▶ Records provided
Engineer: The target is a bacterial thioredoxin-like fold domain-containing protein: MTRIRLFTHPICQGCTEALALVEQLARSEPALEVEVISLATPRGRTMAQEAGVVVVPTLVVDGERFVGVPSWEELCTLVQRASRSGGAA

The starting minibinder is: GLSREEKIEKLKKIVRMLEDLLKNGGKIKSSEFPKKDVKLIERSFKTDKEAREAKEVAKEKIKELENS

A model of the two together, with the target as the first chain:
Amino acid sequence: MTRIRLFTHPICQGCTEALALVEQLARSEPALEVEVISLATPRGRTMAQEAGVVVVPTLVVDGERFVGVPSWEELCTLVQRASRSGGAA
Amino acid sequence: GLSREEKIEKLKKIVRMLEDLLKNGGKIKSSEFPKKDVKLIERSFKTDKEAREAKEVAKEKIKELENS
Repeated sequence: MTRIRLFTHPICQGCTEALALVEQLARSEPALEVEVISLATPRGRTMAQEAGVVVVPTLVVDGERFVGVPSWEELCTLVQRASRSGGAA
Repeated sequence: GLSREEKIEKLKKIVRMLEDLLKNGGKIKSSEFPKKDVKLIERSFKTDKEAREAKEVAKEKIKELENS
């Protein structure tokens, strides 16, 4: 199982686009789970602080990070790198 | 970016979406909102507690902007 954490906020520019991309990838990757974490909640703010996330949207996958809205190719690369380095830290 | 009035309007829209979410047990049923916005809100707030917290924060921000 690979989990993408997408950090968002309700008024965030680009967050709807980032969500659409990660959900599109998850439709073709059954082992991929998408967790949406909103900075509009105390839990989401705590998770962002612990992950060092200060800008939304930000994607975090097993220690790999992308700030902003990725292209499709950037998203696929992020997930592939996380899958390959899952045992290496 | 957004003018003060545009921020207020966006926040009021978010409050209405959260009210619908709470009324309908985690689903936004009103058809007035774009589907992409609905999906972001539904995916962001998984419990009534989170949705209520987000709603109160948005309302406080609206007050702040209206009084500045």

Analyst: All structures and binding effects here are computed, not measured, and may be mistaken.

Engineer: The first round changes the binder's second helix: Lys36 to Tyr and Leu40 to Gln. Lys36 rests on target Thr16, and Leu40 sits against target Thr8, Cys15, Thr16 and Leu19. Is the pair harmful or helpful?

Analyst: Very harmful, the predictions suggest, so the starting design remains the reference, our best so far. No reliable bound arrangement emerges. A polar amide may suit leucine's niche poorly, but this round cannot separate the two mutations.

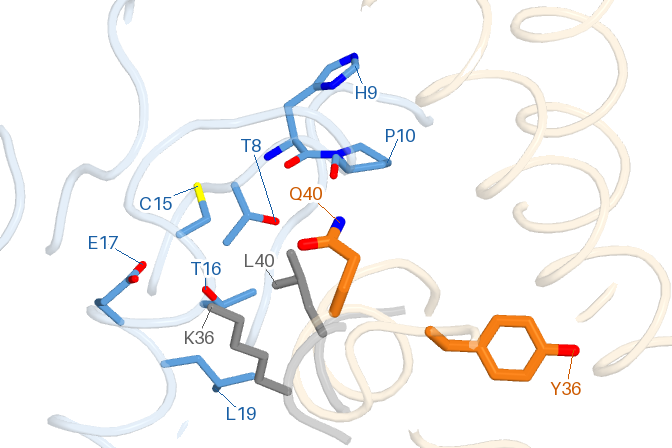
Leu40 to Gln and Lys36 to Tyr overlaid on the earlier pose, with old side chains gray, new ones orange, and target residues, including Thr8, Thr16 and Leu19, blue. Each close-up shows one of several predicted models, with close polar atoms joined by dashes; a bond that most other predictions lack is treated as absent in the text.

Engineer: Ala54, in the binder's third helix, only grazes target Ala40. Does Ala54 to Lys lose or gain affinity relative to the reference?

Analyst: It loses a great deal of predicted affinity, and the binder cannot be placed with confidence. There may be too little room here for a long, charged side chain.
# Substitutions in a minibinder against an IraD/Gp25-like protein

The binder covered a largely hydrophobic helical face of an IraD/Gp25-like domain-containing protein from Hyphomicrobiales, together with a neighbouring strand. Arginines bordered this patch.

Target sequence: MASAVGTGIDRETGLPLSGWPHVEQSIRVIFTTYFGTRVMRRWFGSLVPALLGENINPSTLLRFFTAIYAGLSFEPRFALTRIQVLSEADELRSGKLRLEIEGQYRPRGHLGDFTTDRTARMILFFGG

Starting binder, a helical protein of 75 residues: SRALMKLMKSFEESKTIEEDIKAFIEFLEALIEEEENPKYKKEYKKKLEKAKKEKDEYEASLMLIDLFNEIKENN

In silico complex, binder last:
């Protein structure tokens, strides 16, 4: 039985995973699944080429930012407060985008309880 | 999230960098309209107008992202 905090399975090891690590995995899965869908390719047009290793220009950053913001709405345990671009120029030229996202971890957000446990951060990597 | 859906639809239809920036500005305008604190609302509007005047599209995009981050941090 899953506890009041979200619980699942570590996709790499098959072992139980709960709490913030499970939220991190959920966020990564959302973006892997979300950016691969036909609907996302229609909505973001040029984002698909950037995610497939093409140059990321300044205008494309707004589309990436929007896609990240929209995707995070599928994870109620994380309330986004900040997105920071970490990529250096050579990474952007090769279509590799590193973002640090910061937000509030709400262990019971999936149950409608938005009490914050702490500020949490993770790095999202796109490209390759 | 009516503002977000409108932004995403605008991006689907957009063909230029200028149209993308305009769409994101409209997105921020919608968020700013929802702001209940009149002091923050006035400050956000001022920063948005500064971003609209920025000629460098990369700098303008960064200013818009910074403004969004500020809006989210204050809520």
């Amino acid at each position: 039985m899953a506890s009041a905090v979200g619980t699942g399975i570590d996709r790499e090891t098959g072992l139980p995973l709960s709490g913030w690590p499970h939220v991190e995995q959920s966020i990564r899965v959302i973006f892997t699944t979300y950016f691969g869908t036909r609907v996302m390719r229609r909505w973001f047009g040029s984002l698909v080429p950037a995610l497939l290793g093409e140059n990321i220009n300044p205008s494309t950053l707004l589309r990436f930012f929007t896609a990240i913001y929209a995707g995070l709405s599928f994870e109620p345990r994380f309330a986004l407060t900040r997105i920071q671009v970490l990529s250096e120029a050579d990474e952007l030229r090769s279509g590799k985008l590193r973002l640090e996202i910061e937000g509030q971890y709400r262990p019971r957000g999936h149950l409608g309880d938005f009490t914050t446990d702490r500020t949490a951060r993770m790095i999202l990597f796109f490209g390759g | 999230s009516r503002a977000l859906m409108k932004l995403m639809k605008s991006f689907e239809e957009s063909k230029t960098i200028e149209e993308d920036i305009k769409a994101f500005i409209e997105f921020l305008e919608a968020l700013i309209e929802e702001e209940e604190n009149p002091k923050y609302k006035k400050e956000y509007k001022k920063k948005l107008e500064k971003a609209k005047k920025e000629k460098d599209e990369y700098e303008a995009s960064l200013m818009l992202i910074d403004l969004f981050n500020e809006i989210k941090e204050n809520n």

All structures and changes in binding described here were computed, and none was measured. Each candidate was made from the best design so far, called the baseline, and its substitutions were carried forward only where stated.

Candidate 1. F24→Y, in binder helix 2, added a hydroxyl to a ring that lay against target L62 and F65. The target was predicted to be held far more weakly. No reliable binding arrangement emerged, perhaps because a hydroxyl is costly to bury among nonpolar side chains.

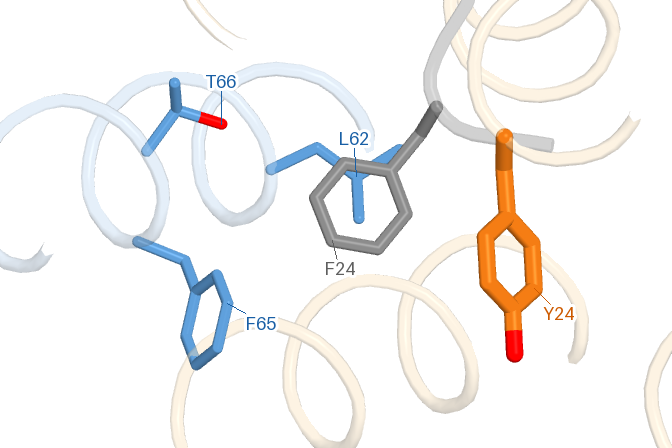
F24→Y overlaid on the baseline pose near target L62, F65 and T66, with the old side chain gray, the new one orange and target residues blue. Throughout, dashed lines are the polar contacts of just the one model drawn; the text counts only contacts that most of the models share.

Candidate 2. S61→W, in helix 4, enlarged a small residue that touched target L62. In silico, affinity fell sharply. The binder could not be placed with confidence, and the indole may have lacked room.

▶ What you are asked to do
Give the data back exactly, omitting all pictures.

▶ Answer section
Engineer: The target is a bacterial thioredoxin-like fold domain-containing protein: MTRIRLFTHPICQGCTEALALVEQLARSEPALEVEVISLATPRGRTMAQEAGVVVVPTLVVDGERFVGVPSWEELCTLVQRASRSGGAA

The starting minibinder is: GLSREEKIEKLKKIVRMLEDLLKNGGKIKSSEFPKKDVKLIERSFKTDKEAREAKEVAKEKIKELENS

A model of the two together, with the target as the first chain:
Amino acid sequence: MTRIRLFTHPICQGCTEALALVEQLARSEPALEVEVISLATPRGRTMAQEAGVVVVPTLVVDGERFVGVPSWEELCTLVQRASRSGGAA
Amino acid sequence: GLSREEKIEKLKKIVRMLEDLLKNGGKIKSSEFPKKDVKLIERSFKTDKEAREAKEVAKEKIKELENS
Repeated sequence: MTRIRLFTHPICQGCTEALALVEQLARSEPALEVEVISLATPRGRTMAQEAGVVVVPTLVVDGERFVGVPSWEELCTLVQRASRSGGAA
Repeated sequence: GLSREEKIEKLKKIVRMLEDLLKNGGKIKSSEFPKKDVKLIERSFKTDKEAREAKEVAKEKIKELENS
């Protein structure tokens, strides 16, 4: 199982686009789970602080990070790198 | 970016979406909102507690902007 954490906020520019991309990838990757974490909640703010996330949207996958809205190719690369380095830290 | 009035309007829209979410047990049923916005809100707030917290924060921000 690979989990993408997408950090968002309700008024965030680009967050709807980032969500659409990660959900599109998850439709073709059954082992991929998408967790949406909103900075509009105390839990989401705590998770962002612990992950060092200060800008939304930000994607975090097993220690790999992308700030902003990725292209499709950037998203696929992020997930592939996380899958390959899952045992290496 | 957004003018003060545009921020207020966006926040009021978010409050209405959260009210619908709470009324309908985690689903936004009103058809007035774009589907992409609905999906972001539904995916962001998984419990009534989170949705209520987000709603109160948005309302406080609206007050702040209206009084500045």

Analyst: All structures and binding effects here are computed, not measured, and may be mistaken.

Engineer: The first round changes the binder's second helix: Lys36 to Tyr and Leu40 to Gln. Lys36 rests on target Thr16, and Leu40 sits against target Thr8, Cys15, Thr16 and Leu19. Is the pair harmful or helpful?

Analyst: Very harmful, the predictions suggest, so the starting design remains the reference, our best so far. No reliable bound arrangement emerges. A polar amide may suit leucine's niche poorly, but this round cannot separate the two mutations.

Leu40 to Gln and Lys36 to Tyr overlaid on the earlier pose, with old side chains gray, new ones orange, and target residues, including Thr8, Thr16 and Leu19, blue. Each close-up shows one of several predicted models, with close polar atoms joined by dashes; a bond that most other predictions lack is treated as absent in the text.

Engineer: Ala54, in the binder's third helix, only grazes target Ala40. Does Ala54 to Lys lose or gain affinity relative to the reference?

Analyst: It loses a great deal of predicted affinity, and the binder cannot be placed with confidence. There may be too little room here for a long, charged side chain.
# Substitutions in a minibinder against an IraD/Gp25-like protein

The binder covered a largely hydrophobic helical face of an IraD/Gp25-like domain-containing protein from Hyphomicrobiales, together with a neighbouring strand. Arginines bordered this patch.

Target sequence: MASAVGTGIDRETGLPLSGWPHVEQSIRVIFTTYFGTRVMRRWFGSLVPALLGENINPSTLLRFFTAIYAGLSFEPRFALTRIQVLSEADELRSGKLRLEIEGQYRPRGHLGDFTTDRTARMILFFGG

Starting binder, a helical protein of 75 residues: SRALMKLMKSFEESKTIEEDIKAFIEFLEALIEEEENPKYKKEYKKKLEKAKKEKDEYEASLMLIDLFNEIKENN

In silico complex, binder last:
């Protein structure tokens, strides 16, 4: 039985995973699944080429930012407060985008309880 | 999230960098309209107008992202 905090399975090891690590995995899965869908390719047009290793220009950053913001709405345990671009120029030229996202971890957000446990951060990597 | 859906639809239809920036500005305008604190609302509007005047599209995009981050941090 899953506890009041979200619980699942570590996709790499098959072992139980709960709490913030499970939220991190959920966020990564959302973006892997979300950016691969036909609907996302229609909505973001040029984002698909950037995610497939093409140059990321300044205008494309707004589309990436929007896609990240929209995707995070599928994870109620994380309330986004900040997105920071970490990529250096050579990474952007090769279509590799590193973002640090910061937000509030709400262990019971999936149950409608938005009490914050702490500020949490993770790095999202796109490209390759 | 009516503002977000409108932004995403605008991006689907957009063909230029200028149209993308305009769409994101409209997105921020919608968020700013929802702001209940009149002091923050006035400050956000001022920063948005500064971003609209920025000629460098990369700098303008960064200013818009910074403004969004500020809006989210204050809520």
């Amino acid at each position: 039985m899953a506890s009041a905090v979200g619980t699942g399975i570590d996709r790499e090891t098959g072992l139980p995973l709960s709490g913030w690590p499970h939220v991190e995995q959920s966020i990564r899965v959302i973006f892997t699944t979300y950016f691969g869908t036909r609907v996302m390719r229609r909505w973001f047009g040029s984002l698909v080429p950037a995610l497939l290793g093409e140059n990321i220009n300044p205008s494309t950053l707004l589309r990436f930012f929007t896609a990240i913001y929209a995707g995070l709405s599928f994870e109620p345990r994380f309330a986004l407060t900040r997105i920071q671009v970490l990529s250096e120029a050579d990474e952007l030229r090769s279509g590799k985008l590193r973002l640090e996202i910061e937000g509030q971890y709400r262990p019971r957000g999936h149950l409608g309880d938005f009490t914050t446990d702490r500020t949490a951060r993770m790095i999202l990597f796109f490209g390759g | 999230s009516r503002a977000l859906m409108k932004l995403m639809k605008s991006f689907e239809e957009s063909k230029t960098i200028e149209e993308d920036i305009k769409a994101f500005i409209e997105f921020l305008e919608a968020l700013i309209e929802e702001e209940e604190n009149p002091k923050y609302k006035k400050e956000y509007k001022k920063k948005l107008e500064k971003a609209k005047k920025e000629k460098d599209e990369y700098e303008a995009s960064l200013m818009l992202i910074d403004l969004f981050n500020e809006i989210k941090e204050n809520n």

All structures and changes in binding described here were computed, and none was measured. Each candidate was made from the best design so far, called the baseline, and its substitutions were carried forward only where stated.

Candidate 1. F24→Y, in binder helix 2, added a hydroxyl to a ring that lay against target L62 and F65. The target was predicted to be held far more weakly. No reliable binding arrangement emerged, perhaps because a hydroxyl is costly to bury among nonpolar side chains.

F24→Y overlaid on the baseline pose near target L62, F65 and T66, with the old side chain gray, the new one orange and target residues blue. Throughout, dashed lines are the polar contacts of just the one model drawn; the text counts only contacts that most of the models share.

Candidate 2. S61→W, in helix 4, enlarged a small residue that touched target L62. In silico, affinity fell sharply. The binder could not be placed with confidence, and the indole may have lacked room.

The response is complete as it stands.